The report included several recommendations, including levying “financial penalties for Boeing’s noncompliance with quality control standards.” The inspector general said, however, that NASA decided not to introduce any kind of financial discipline.


Wonder who's paying for the cost overruns? Possibly this is WAD...


> Wonder who's paying for the cost overruns?

Boeing

A compelling theory about Boeing's lack of competence wrt Starliner is that they are institutionally unable to operate under a fixed-price regime.


Boeing for now. If Boeing keeps screwing the pooch though... who here doesn't think they'll be bailed out one way or the other?


> who here doesn't think they'll be bailed out

One can hope that, if they're "bailed out," that it comes with mandates for quality control that, if violated, result in a corporate death penalty and temporary nationalization.


This gao report is about EUS, which isn't a fixed price contract, so really it is the taxpayer.


[flagged]


Unsurprisingly you are getting downvoted for pointing out the obvious. That and the continued migration from an engineering focused organization to a penny pinching bean counting org after the McDonnell Douglas reverse takeover.


I suspect the downvoting is because its perceived this is a dig at DEI hires rather than nepotism or non-qualified candidates.

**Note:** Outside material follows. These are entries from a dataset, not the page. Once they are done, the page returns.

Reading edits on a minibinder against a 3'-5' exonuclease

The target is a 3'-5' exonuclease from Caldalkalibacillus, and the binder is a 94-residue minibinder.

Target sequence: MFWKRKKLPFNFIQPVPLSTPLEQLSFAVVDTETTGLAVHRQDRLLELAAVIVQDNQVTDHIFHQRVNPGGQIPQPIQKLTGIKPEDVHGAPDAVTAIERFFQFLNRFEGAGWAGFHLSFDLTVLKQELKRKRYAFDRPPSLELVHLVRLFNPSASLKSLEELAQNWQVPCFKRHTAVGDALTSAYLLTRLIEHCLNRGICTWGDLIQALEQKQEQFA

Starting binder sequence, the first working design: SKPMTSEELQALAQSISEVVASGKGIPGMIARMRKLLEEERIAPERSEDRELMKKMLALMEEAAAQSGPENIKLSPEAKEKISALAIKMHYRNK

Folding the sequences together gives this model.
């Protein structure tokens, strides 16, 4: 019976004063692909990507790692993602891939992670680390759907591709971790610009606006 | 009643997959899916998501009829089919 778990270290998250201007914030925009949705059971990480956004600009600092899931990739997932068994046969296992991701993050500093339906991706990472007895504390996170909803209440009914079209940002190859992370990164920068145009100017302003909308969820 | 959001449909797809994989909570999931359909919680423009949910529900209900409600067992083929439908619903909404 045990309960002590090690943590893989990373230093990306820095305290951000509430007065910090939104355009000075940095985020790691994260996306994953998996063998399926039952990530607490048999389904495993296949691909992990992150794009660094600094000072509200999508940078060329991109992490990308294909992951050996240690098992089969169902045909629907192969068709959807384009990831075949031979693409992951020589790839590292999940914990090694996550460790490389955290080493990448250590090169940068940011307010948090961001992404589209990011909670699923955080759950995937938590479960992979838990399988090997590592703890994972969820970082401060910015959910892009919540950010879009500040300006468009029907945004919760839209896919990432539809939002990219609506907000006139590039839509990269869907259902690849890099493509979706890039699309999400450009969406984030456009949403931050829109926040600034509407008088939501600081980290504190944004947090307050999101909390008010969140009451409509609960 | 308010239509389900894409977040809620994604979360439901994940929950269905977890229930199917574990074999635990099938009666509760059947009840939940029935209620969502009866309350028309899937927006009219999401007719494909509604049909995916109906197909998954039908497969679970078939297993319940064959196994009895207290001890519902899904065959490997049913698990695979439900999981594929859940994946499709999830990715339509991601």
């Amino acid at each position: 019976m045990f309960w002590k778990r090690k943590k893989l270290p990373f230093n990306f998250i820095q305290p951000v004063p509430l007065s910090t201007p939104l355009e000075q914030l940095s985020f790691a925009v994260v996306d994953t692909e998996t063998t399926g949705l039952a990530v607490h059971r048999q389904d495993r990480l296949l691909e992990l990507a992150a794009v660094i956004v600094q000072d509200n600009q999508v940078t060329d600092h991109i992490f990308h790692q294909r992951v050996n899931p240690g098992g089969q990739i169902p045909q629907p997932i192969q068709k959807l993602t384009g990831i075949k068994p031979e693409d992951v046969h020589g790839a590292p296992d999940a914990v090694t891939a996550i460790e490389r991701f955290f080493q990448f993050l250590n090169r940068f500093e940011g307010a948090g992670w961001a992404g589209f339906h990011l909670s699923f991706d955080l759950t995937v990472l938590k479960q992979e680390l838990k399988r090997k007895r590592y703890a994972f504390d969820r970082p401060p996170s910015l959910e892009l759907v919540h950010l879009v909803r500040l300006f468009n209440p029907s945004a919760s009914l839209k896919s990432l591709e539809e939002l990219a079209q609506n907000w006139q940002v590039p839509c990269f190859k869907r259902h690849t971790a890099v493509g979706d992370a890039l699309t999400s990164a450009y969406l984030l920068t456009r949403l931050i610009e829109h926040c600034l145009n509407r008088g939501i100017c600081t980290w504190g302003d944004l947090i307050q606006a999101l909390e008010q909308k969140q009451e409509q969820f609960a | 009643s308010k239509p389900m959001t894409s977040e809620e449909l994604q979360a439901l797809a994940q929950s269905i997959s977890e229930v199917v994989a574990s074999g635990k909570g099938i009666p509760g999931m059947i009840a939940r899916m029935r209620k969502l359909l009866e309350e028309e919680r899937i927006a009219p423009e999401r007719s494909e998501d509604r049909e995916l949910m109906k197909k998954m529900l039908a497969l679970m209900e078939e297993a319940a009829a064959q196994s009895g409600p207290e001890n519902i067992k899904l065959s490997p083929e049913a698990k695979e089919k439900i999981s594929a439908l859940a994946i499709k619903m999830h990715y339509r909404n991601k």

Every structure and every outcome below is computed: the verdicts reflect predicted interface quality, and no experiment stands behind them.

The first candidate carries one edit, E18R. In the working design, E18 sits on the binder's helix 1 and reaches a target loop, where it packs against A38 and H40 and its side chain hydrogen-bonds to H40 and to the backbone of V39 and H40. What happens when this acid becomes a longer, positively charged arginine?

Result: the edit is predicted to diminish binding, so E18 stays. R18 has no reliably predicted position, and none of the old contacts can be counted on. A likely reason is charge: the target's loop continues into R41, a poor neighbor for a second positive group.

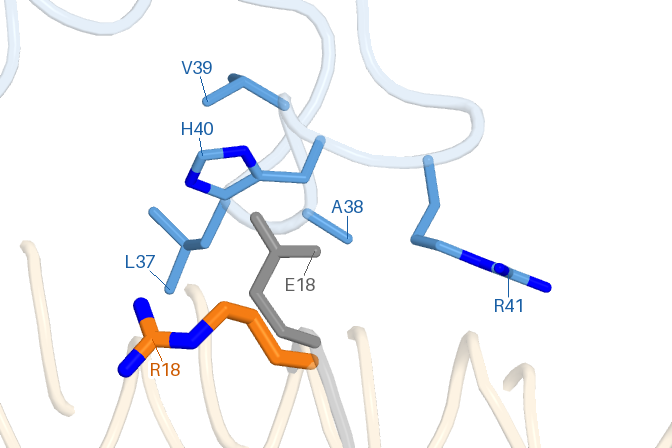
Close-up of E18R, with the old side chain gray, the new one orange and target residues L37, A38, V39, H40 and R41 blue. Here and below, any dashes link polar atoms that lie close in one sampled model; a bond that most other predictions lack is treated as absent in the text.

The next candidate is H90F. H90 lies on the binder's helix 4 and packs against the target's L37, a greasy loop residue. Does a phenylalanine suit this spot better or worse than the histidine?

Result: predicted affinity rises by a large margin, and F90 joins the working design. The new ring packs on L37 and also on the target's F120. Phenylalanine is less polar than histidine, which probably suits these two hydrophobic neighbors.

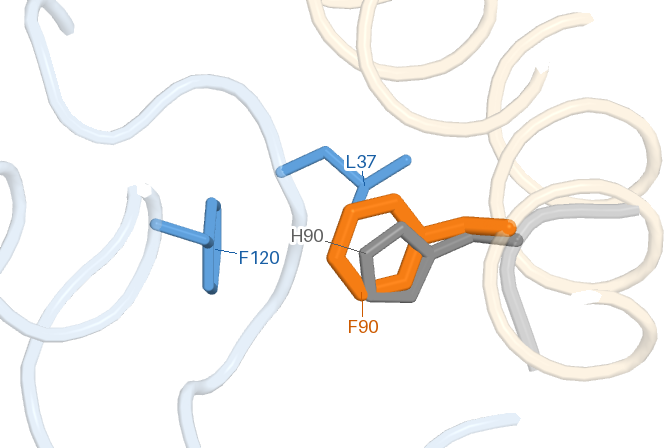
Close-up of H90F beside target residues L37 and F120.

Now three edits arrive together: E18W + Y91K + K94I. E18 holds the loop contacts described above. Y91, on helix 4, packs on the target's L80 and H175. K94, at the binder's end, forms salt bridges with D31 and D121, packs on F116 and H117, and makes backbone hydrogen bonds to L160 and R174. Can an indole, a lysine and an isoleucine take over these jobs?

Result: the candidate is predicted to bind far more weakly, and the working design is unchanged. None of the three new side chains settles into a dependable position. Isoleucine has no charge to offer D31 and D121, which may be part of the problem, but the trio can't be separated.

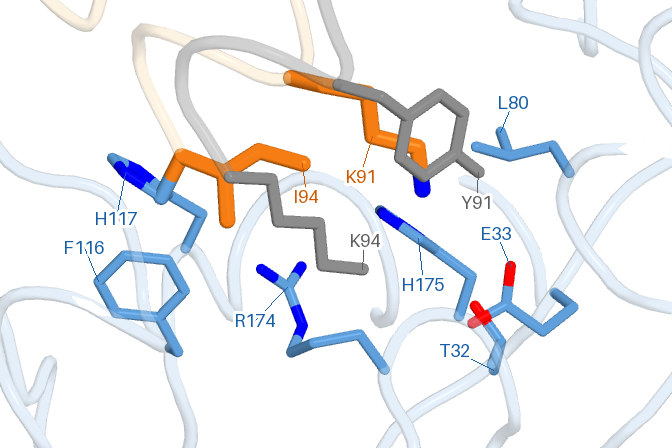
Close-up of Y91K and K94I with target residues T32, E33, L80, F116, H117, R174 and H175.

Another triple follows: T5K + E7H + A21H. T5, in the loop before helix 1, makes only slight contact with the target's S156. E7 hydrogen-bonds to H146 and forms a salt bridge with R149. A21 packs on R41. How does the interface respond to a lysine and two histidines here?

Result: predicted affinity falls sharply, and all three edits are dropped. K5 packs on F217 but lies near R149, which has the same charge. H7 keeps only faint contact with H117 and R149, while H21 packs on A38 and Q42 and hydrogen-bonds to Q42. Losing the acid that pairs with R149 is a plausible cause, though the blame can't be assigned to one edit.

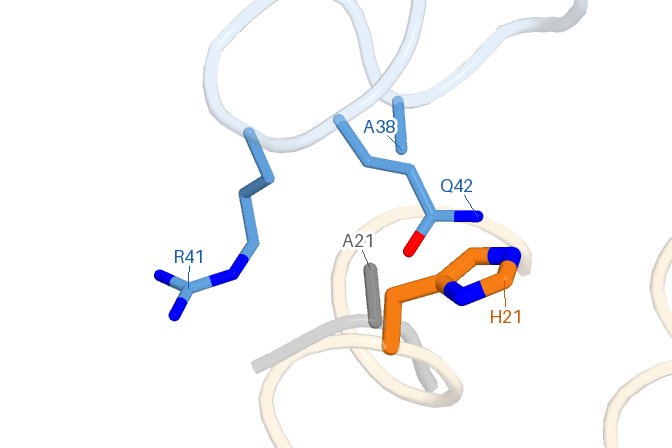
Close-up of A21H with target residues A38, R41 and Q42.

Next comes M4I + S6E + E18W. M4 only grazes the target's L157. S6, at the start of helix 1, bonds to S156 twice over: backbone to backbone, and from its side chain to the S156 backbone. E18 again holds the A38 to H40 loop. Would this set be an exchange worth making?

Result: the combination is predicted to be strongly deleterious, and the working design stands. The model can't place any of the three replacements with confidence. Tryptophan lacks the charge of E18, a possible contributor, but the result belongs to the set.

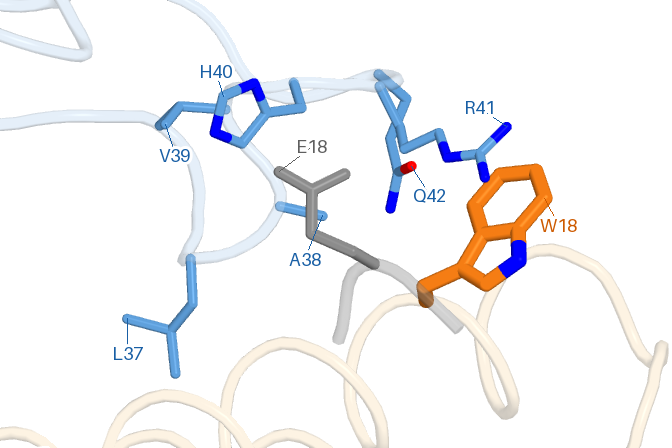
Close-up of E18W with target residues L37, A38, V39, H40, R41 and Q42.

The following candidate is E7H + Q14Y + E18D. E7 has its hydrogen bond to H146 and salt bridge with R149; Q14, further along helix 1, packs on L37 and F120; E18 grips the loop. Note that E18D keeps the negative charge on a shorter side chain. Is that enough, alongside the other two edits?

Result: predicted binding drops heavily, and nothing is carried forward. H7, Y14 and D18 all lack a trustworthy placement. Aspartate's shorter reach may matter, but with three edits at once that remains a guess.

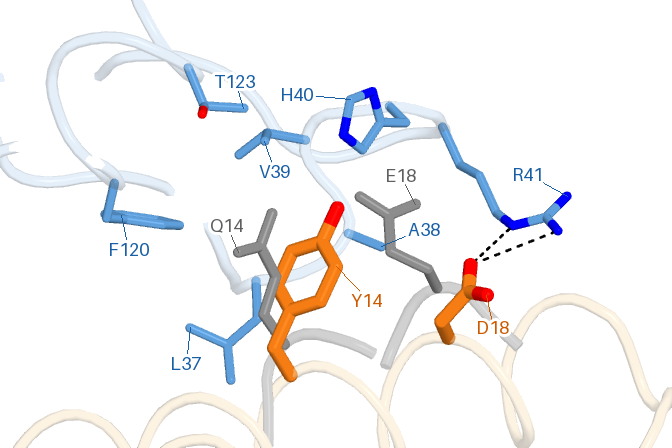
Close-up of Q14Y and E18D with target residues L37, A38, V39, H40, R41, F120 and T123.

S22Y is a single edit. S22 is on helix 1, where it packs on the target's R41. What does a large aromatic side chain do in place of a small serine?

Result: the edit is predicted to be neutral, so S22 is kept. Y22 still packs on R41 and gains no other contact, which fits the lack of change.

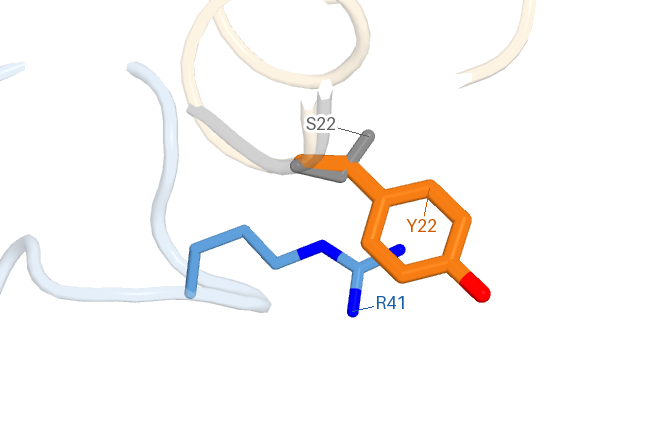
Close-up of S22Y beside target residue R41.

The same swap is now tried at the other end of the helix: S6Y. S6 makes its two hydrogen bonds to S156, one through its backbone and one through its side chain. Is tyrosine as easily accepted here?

Nepotism is as much "hire people for who they are" as DEI is. It's just that nepotism is ages old and DEI is a relatively recent fad.


If OP actually meant "nepotism" then why not just say nepotism and not be so vague?


[flagged]


The underqualified non-diversity hire is also a thing. There is no reason to bring identity into it. Just discuss underqualified workers in general.


Sure, nepotism and corruption also exist. Sometimes hiring managers just get it wrong, and there is nothing nefarious afoot. There are of course also "diverse" people that get unfairly overlooked because racism, but underqualified diversity hires still exist.

Multiple things can simultaneously be true.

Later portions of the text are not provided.